* **WORK TASK**: Give the number of lines in the data below where the string "covers" occurs, and nothing else.

___ AVAILABLE DATA ___

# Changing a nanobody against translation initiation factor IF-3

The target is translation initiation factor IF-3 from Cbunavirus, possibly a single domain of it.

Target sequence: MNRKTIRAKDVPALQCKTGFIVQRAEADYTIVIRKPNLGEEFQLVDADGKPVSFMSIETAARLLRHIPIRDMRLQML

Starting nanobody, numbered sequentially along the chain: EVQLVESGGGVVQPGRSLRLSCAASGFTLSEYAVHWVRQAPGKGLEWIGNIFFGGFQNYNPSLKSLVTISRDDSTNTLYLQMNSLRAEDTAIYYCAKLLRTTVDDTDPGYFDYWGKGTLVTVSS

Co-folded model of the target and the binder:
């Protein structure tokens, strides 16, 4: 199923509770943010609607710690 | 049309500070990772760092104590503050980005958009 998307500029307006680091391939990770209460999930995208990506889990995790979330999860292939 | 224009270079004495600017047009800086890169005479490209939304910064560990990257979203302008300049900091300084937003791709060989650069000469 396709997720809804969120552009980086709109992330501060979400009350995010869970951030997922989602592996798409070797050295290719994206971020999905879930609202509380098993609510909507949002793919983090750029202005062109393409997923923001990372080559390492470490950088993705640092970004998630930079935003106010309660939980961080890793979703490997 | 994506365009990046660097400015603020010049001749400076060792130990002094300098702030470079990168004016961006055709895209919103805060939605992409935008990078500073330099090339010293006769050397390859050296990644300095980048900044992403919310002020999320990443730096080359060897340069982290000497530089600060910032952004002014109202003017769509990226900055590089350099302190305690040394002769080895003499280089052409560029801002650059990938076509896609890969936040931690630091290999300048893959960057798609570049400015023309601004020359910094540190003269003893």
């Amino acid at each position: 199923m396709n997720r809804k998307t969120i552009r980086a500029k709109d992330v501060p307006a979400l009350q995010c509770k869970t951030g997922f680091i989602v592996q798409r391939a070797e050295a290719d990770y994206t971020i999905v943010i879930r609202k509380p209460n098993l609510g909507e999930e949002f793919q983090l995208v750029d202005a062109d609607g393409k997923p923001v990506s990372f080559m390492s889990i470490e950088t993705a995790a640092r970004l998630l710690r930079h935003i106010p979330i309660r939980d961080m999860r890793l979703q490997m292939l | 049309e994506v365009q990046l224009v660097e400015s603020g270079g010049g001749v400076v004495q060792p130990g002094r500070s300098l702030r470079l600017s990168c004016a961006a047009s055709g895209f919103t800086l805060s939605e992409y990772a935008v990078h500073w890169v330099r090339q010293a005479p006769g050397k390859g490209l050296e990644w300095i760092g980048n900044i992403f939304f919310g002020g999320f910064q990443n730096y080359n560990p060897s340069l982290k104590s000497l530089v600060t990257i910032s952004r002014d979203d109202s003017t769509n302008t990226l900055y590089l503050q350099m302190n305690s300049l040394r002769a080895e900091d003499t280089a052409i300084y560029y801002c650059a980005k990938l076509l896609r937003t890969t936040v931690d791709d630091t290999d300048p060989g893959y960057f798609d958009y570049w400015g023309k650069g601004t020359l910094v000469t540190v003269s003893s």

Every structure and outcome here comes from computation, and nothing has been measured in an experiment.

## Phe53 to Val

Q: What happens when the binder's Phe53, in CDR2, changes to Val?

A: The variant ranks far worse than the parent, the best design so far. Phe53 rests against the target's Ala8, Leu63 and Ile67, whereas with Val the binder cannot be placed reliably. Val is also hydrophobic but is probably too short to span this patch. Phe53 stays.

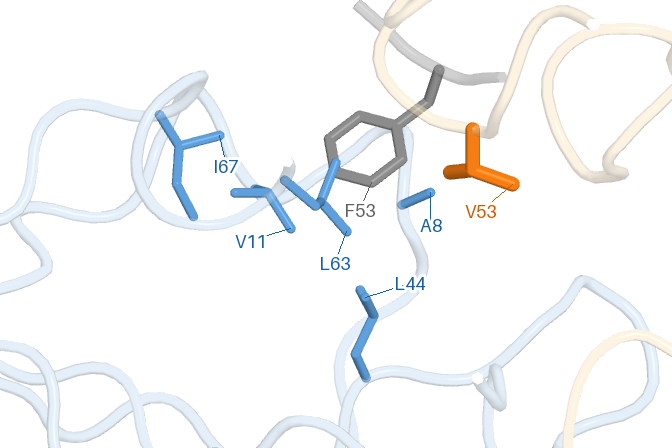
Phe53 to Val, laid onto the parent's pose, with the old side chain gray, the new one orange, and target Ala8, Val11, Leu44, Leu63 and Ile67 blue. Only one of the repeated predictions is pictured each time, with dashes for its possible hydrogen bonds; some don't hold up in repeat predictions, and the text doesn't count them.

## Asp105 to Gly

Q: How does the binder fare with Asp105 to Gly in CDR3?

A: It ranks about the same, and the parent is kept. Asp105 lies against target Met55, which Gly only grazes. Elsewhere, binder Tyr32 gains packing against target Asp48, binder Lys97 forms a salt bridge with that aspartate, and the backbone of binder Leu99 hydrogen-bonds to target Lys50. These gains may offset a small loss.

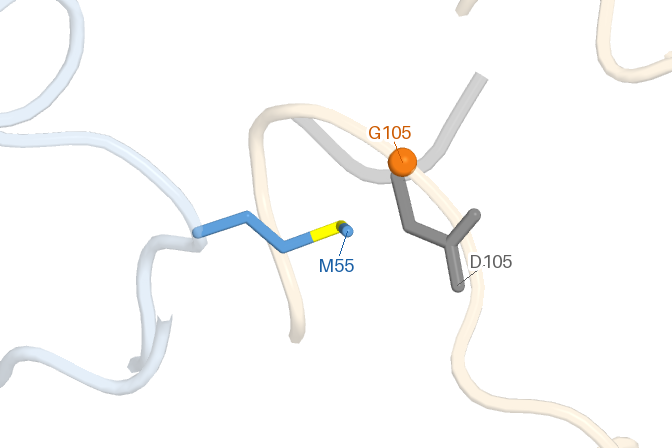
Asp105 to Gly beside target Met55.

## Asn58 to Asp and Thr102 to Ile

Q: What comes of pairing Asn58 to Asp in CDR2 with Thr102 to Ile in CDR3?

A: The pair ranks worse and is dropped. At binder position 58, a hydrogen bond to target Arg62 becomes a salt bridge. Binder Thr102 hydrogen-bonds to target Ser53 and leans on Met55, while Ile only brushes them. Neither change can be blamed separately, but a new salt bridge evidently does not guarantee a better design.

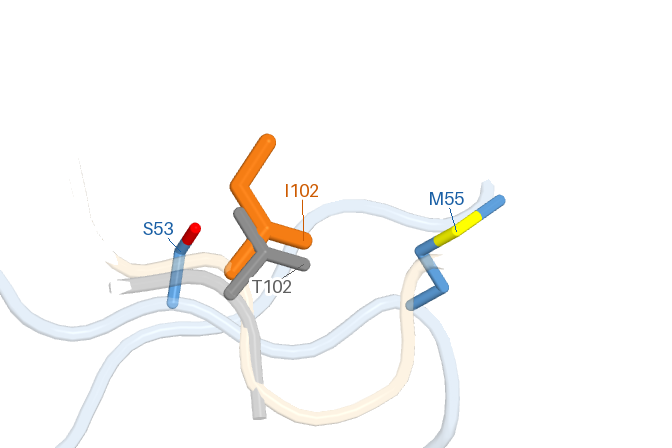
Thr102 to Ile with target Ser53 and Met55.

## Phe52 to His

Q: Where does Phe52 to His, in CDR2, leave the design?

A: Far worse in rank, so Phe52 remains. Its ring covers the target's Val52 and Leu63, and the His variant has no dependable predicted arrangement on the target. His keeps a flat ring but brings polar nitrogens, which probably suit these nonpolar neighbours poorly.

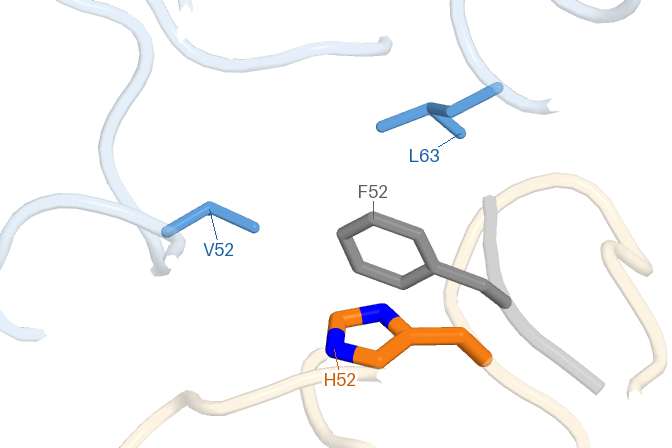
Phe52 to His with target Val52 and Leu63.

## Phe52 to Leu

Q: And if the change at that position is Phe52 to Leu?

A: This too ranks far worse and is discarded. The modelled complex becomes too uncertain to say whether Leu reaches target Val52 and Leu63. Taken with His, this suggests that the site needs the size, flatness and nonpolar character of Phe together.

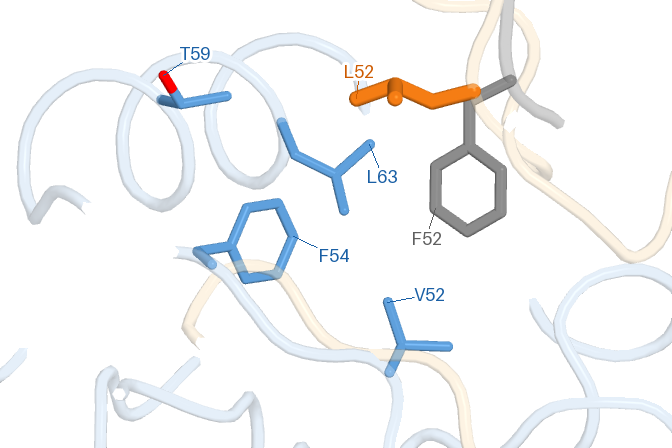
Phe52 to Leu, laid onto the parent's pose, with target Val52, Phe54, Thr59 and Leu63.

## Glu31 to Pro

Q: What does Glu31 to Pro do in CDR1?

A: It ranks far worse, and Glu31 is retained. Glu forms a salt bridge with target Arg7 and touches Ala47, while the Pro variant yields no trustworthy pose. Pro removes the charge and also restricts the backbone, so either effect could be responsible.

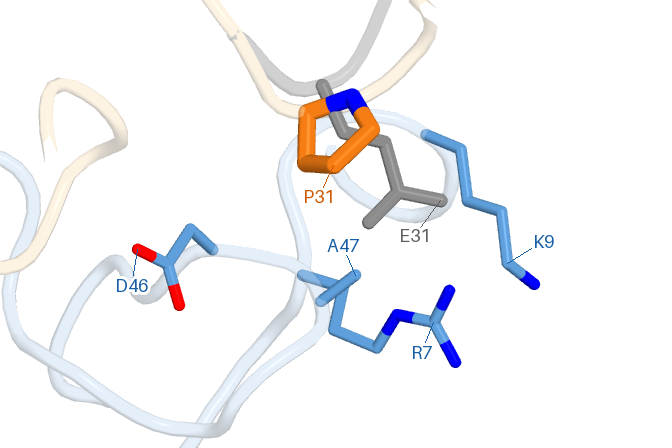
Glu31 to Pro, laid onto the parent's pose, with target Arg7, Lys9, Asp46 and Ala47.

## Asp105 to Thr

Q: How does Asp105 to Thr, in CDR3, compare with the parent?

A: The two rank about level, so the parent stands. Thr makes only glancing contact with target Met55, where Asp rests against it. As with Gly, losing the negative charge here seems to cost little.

___
___ AVAILABLE DATA ___

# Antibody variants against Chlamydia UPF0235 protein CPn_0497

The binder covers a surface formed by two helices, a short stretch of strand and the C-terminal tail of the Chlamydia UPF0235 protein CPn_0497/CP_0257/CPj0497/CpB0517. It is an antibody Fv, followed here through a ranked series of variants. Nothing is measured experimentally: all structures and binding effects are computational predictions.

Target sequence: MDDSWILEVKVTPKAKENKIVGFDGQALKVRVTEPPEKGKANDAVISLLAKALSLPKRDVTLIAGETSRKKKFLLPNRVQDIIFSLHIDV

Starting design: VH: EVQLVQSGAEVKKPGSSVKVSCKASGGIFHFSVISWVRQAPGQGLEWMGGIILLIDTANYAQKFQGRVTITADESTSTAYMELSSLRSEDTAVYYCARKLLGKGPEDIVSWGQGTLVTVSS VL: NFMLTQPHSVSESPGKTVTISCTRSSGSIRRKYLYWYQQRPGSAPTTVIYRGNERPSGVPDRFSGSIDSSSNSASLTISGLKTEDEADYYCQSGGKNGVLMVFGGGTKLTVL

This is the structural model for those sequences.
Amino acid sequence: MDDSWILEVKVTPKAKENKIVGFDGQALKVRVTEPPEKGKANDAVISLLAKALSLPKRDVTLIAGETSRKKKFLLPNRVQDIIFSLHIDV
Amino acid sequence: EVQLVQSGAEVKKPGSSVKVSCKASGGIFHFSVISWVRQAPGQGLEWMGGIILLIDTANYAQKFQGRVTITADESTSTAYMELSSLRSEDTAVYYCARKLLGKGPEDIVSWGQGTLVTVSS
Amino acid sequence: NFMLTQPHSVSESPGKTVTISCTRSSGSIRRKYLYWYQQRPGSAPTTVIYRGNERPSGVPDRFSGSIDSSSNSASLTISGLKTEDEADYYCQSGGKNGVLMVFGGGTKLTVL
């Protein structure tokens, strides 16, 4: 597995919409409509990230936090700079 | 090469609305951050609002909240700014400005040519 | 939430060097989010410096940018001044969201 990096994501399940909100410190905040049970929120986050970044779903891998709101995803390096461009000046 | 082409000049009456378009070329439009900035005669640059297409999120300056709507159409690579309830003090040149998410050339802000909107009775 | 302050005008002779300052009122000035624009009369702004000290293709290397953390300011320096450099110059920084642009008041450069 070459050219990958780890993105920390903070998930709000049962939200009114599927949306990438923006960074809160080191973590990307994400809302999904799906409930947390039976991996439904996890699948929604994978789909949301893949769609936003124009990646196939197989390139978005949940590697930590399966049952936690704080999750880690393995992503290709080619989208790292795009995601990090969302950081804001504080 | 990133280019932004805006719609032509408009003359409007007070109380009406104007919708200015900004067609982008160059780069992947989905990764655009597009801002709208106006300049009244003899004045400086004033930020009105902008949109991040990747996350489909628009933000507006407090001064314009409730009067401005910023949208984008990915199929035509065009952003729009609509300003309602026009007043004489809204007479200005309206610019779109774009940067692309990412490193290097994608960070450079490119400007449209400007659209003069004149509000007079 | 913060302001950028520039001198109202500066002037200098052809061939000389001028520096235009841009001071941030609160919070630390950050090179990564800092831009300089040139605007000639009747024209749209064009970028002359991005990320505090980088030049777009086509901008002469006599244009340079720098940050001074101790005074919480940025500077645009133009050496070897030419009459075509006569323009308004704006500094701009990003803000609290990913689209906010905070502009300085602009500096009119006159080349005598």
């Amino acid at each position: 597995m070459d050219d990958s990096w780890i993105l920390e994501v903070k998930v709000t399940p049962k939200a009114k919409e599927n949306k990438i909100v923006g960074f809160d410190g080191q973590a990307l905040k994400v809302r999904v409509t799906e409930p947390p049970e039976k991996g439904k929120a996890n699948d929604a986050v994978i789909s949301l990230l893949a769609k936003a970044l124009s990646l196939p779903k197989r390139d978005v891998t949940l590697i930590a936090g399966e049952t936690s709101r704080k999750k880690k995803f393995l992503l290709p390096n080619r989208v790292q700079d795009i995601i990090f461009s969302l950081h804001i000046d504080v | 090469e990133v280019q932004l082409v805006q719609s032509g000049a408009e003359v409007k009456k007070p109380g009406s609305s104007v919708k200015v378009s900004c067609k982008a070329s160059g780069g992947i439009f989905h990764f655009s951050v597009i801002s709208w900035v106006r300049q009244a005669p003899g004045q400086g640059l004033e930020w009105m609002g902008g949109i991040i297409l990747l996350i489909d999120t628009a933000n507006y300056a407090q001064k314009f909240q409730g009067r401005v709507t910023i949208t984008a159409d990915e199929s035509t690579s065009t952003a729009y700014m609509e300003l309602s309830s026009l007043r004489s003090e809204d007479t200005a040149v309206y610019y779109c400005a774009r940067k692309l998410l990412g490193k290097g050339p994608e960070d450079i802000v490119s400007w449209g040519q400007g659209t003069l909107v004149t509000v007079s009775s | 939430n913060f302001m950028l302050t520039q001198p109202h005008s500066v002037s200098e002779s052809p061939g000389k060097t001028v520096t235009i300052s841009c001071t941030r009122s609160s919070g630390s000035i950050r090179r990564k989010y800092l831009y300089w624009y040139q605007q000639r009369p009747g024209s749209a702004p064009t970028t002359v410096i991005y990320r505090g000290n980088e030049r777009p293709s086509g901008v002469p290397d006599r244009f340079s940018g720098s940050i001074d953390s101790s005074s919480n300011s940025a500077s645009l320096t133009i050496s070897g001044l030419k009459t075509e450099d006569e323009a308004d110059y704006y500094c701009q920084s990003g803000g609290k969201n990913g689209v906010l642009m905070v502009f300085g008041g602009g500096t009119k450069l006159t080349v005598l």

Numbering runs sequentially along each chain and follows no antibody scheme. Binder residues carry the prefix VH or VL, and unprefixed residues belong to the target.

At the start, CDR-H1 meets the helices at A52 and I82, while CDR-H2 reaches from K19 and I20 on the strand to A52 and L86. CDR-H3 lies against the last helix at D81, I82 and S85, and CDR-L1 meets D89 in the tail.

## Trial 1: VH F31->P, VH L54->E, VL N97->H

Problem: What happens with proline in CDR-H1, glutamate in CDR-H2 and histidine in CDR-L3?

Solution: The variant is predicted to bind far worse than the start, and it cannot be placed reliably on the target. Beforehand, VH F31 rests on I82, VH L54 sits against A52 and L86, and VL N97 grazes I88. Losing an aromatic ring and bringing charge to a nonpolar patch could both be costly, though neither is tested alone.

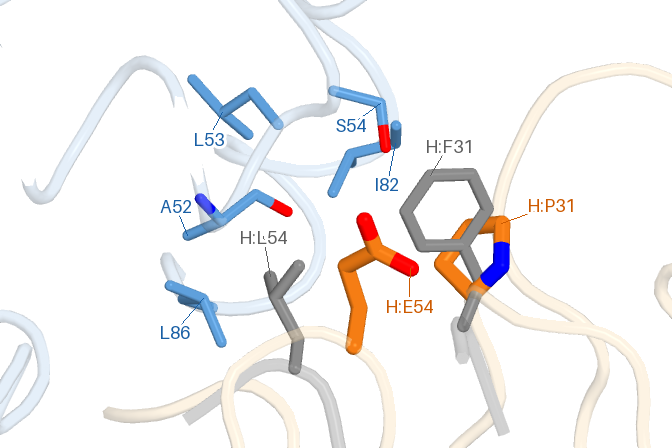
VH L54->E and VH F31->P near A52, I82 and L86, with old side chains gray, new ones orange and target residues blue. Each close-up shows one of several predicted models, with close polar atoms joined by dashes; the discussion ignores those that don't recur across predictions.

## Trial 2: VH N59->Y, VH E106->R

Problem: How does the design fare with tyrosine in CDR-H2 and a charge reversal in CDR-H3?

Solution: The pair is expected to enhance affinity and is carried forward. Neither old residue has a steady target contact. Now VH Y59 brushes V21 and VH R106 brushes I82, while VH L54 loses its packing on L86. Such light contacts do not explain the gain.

___
___ AVAILABLE DATA ___

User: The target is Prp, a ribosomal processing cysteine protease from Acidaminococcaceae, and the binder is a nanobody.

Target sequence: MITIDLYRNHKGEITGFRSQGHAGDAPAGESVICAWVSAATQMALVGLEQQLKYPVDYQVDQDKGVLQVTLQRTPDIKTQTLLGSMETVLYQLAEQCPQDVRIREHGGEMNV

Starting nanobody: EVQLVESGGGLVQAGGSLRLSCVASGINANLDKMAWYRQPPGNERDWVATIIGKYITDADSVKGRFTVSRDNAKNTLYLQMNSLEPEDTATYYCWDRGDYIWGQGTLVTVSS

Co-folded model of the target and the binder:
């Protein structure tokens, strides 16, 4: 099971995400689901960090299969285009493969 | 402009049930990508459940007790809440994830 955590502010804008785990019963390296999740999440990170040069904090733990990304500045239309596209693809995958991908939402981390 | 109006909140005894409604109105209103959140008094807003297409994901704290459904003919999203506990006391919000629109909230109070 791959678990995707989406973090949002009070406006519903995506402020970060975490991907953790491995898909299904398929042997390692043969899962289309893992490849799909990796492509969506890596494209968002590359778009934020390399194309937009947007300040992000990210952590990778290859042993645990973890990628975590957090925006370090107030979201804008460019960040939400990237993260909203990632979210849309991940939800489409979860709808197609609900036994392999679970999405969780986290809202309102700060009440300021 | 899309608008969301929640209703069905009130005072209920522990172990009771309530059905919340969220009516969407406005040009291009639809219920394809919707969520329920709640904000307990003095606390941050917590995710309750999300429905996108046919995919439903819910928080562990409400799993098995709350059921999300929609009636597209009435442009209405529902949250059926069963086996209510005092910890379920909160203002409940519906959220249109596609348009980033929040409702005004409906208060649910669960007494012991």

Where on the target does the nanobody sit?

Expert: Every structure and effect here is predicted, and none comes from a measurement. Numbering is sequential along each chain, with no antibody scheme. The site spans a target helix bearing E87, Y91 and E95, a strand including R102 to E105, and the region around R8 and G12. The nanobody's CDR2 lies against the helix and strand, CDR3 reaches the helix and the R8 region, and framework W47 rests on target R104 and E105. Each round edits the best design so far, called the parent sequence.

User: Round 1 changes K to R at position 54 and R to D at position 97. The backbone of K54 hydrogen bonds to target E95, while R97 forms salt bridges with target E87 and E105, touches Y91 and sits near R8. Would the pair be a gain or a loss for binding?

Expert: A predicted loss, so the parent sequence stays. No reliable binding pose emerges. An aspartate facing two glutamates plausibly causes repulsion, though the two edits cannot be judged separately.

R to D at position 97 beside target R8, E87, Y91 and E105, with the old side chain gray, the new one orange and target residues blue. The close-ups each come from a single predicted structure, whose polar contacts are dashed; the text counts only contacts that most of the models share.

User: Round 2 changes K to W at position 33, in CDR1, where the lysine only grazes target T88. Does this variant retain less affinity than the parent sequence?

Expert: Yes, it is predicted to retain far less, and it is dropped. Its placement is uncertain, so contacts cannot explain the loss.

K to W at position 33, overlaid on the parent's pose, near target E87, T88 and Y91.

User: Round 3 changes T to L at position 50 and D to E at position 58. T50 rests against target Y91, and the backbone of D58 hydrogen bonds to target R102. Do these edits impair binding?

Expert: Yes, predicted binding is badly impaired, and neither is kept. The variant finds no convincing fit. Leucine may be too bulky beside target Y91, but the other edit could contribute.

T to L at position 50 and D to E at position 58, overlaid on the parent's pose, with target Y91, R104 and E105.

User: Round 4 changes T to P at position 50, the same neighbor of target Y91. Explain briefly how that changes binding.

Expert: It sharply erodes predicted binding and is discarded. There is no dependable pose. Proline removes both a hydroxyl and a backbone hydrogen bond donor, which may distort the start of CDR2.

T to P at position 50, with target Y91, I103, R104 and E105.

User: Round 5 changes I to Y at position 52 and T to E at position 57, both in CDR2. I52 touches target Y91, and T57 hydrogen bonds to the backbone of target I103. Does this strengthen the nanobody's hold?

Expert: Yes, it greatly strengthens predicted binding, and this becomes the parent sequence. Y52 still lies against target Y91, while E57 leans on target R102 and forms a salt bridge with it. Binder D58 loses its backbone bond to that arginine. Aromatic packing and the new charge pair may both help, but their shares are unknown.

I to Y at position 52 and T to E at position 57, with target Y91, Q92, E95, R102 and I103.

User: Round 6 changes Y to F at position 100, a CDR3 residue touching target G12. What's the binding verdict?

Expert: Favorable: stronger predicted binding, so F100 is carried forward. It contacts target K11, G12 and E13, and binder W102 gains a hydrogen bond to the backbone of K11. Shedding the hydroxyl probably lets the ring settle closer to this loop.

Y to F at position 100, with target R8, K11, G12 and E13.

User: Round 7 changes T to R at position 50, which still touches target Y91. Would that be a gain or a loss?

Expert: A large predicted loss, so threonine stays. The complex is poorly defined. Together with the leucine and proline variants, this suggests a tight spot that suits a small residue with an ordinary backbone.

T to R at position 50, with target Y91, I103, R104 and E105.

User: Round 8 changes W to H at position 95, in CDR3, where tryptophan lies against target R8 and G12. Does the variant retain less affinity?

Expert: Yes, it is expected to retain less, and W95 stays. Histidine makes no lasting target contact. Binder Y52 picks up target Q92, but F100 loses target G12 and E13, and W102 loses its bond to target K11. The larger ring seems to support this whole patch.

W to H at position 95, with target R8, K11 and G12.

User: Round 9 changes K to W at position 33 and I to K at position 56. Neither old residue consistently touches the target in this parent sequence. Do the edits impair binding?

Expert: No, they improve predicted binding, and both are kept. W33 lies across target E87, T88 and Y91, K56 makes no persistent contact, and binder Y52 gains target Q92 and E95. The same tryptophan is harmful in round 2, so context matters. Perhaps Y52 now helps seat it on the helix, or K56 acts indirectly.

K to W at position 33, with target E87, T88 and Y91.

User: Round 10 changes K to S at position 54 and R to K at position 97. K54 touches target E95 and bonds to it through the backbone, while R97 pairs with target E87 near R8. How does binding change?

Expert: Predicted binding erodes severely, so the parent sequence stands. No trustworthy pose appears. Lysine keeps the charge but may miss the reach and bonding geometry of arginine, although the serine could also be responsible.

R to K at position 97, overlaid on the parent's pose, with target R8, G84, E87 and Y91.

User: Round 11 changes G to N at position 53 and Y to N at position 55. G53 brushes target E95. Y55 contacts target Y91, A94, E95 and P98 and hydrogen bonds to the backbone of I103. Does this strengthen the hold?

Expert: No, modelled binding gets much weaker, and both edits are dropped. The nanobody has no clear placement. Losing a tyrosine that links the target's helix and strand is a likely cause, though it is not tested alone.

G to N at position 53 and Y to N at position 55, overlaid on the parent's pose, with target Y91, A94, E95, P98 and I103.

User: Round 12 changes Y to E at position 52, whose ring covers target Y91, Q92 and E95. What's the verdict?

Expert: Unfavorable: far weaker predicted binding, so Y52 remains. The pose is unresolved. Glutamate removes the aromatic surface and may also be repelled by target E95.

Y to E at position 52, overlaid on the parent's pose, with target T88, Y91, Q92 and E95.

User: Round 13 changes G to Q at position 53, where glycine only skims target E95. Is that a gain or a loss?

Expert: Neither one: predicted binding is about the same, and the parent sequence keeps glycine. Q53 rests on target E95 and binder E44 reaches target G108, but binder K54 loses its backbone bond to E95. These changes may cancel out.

___

* **EXERCISE RESPONSE**: 3